Channel 17 Sunday at 2:00 p.m. February 2, 2001 |
Andrea Barrett received the National Book Award in 1996 for Ship Fever, a collection of shorts stories. Barrett's new novel The Voyage of the Narwhal (1998) is a story of Arctic exploration set in 1855. A ship sails from Philadelphia in search of another lost expedition and encounters wild beauty and terrible danger in the remote North. Barrett adds an often overlooked dimension to the adventure: the women left behind by members of the crew provide a good portion of the novel's interest as they cope with anxiety, resentment, an abandonment.
Writer Thomas Mallon says, [Barrett's] 'Voyage' is a brilliant reversal of 'Heart of Darkness': the danger is not that the characters will 'go native,' but that a lust for scientific knowledge and intellectual distinction will drive them to cruelties they would have been incapable of before." |
Barrett is the author of four previous novels, including The Forms of Water (1993), The Middle Kingdom (1991), Secret Harmonies (1989) and Lucid Starts (1998).
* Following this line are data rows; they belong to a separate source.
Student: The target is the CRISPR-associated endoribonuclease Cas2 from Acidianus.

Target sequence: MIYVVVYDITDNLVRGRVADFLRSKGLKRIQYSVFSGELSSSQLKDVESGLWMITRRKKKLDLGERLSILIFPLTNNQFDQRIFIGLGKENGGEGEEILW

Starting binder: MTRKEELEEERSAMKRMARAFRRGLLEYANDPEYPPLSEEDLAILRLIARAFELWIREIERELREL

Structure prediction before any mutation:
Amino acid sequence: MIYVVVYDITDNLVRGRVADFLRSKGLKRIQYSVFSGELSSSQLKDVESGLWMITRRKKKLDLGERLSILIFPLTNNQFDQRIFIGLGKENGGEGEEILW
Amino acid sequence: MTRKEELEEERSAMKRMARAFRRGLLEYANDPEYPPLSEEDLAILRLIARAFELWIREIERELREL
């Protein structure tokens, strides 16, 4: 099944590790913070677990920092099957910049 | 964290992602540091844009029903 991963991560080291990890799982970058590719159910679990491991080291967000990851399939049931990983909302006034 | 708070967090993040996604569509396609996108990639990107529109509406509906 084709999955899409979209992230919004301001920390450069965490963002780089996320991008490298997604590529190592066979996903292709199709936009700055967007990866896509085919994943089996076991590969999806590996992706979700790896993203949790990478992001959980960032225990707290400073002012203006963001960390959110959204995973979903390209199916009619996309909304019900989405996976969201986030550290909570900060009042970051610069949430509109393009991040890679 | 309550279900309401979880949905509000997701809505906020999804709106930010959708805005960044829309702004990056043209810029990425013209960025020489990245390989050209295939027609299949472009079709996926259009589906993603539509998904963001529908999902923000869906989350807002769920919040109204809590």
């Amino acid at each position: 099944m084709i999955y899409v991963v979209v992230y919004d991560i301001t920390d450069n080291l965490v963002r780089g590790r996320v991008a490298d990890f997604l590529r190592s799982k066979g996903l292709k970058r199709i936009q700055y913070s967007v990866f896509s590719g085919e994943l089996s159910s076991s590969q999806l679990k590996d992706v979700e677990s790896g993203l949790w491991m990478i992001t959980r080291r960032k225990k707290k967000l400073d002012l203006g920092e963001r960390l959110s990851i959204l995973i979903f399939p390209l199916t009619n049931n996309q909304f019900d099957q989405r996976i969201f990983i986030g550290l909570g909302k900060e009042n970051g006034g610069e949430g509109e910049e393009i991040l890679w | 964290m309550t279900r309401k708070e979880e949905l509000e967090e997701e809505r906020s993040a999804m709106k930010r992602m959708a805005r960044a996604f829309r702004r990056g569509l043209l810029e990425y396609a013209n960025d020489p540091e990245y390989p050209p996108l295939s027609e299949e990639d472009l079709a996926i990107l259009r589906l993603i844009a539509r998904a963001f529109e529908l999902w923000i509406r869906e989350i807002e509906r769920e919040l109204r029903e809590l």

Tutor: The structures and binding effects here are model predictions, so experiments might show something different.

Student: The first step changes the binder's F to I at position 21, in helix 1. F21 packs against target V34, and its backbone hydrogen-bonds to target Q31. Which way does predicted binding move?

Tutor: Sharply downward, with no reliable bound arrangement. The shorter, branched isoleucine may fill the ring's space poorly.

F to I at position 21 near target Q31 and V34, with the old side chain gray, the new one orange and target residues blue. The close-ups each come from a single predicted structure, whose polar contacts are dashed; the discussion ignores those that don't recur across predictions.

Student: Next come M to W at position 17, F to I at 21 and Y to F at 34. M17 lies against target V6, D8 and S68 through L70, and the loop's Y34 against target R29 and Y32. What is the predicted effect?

The New York Times Book Review said of Ship Fever "[Barrett's] work stands out for its sheer intelligence. . .The overall effect is quietly dazzling." "In Barrett's hands," said the Boston Globe, "science is transformed from hard and known fact into malleable, strange and thrilling fictional material." The collection was chosen by the New York Public Library as one of the "25 Best Books" of 1996.
Barrett attended Union College in Schenectady and teaches in the MFA Program for Writers at Warren Wilson College.
Andrea Barrett visited the NYS Writers Institute on October 13, 1998.